(Excerpts from a dataset)

----------------

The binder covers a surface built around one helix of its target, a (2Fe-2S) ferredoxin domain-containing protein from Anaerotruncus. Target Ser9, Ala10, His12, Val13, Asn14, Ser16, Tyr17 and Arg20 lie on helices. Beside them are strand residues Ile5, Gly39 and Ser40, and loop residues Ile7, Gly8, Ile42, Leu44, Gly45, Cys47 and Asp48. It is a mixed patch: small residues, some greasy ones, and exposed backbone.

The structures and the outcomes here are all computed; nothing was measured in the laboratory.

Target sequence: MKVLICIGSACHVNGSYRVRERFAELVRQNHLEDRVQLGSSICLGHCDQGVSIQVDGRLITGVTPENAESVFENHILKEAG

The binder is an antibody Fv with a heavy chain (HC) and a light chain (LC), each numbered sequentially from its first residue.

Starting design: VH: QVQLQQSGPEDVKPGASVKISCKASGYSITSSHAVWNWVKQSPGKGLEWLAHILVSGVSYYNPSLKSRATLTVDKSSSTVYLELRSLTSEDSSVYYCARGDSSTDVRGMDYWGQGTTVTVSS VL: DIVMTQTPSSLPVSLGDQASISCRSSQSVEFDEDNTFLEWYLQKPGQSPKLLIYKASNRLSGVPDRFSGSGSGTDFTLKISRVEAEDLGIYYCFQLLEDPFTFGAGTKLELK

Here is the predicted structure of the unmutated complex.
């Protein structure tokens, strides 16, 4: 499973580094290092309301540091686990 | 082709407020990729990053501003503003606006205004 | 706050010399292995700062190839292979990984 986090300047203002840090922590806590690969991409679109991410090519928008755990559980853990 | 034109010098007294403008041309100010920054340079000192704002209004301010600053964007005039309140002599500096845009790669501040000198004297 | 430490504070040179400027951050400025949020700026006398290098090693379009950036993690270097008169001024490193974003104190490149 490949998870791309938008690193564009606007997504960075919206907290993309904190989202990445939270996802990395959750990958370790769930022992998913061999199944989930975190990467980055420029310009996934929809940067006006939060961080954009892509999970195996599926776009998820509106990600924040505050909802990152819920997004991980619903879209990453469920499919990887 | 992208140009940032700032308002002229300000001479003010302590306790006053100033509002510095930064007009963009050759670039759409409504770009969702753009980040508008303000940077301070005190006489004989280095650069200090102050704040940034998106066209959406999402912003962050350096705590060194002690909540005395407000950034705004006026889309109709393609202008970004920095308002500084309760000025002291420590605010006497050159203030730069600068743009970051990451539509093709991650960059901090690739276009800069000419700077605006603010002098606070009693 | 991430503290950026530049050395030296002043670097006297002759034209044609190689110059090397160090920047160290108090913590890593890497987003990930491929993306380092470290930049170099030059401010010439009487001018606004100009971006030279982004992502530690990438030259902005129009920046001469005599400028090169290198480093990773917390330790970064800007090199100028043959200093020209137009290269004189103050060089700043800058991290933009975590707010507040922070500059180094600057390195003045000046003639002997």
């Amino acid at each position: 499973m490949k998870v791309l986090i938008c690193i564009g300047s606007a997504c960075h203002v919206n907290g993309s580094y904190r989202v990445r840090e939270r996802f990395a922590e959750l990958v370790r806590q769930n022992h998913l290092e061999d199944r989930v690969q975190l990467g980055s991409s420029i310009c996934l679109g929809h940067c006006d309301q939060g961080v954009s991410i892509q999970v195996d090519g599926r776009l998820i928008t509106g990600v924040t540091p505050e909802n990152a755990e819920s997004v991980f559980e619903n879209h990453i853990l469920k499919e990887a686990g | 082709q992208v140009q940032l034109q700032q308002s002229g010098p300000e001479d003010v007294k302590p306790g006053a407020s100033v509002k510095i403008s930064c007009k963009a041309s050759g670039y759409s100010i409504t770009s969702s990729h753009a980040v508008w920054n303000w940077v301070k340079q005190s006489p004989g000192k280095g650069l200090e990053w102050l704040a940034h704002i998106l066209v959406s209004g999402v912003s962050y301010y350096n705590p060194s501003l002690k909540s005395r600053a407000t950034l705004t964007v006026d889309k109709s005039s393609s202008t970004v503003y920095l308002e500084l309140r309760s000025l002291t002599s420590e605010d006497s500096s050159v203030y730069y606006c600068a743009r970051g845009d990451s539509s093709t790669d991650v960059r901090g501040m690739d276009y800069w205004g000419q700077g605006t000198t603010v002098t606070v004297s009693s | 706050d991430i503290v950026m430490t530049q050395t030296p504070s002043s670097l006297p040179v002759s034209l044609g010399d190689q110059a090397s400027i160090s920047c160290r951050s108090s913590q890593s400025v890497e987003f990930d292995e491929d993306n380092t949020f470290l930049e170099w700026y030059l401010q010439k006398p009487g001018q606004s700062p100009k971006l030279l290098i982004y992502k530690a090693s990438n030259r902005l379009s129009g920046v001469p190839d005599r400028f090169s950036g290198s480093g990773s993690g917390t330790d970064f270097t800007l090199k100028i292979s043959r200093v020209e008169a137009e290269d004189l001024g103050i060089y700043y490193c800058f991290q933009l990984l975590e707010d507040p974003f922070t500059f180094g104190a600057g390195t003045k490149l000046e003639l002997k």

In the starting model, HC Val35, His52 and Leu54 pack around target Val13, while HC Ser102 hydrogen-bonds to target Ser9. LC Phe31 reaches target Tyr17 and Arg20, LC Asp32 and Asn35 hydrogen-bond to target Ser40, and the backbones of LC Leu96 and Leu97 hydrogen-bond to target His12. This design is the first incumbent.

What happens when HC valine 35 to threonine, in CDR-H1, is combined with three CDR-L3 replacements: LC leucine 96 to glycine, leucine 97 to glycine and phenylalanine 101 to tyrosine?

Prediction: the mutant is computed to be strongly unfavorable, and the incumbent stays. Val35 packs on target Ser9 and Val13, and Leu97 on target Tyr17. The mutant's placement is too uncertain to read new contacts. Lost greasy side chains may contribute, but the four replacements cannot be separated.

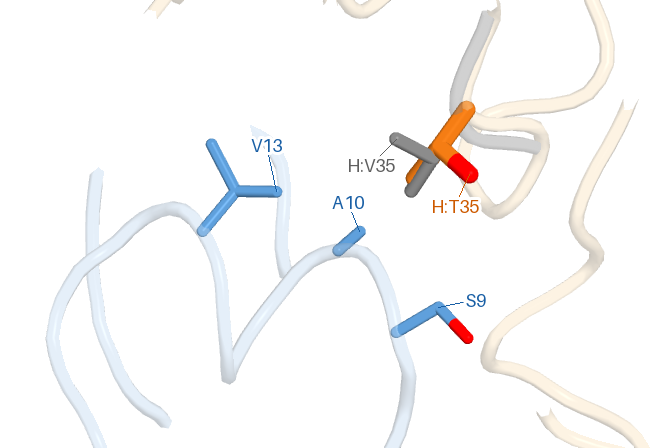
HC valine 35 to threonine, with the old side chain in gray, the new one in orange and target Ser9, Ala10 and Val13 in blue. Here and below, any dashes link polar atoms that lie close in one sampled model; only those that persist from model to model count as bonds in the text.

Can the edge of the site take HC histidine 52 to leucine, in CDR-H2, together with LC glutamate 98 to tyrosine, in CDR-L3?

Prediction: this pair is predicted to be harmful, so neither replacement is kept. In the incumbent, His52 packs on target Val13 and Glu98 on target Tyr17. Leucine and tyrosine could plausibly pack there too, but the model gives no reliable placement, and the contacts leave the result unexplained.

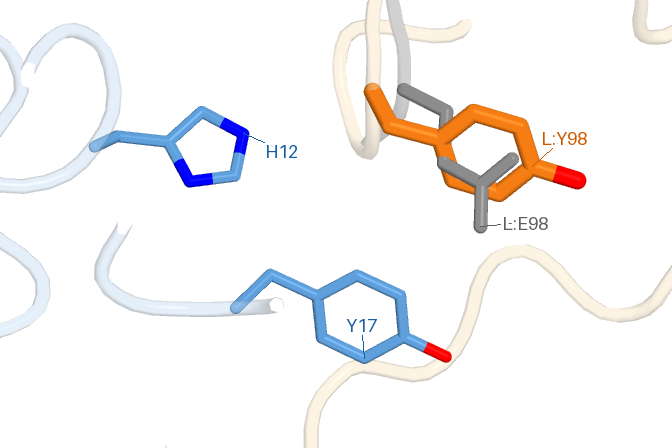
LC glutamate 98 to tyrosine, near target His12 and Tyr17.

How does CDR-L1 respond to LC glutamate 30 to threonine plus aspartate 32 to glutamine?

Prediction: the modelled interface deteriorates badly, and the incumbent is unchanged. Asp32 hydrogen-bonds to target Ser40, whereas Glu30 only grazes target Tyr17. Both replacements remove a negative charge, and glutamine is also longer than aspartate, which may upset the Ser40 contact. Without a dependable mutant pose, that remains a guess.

----------------

■ Task description
Repeat the lines from the first one in the records through the line containing "The structures and", exactly as written, and nothing else.

■ Task output
The binder covers a surface built around one helix of its target, a (2Fe-2S) ferredoxin domain-containing protein from Anaerotruncus. Target Ser9, Ala10, His12, Val13, Asn14, Ser16, Tyr17 and Arg20 lie on helices. Beside them are strand residues Ile5, Gly39 and Ser40, and loop residues Ile7, Gly8, Ile42, Leu44, Gly45, Cys47 and Asp48. It is a mixed patch: small residues, some greasy ones, and exposed backbone.

The structures and the outcomes here are all computed; nothing was measured in the laboratory.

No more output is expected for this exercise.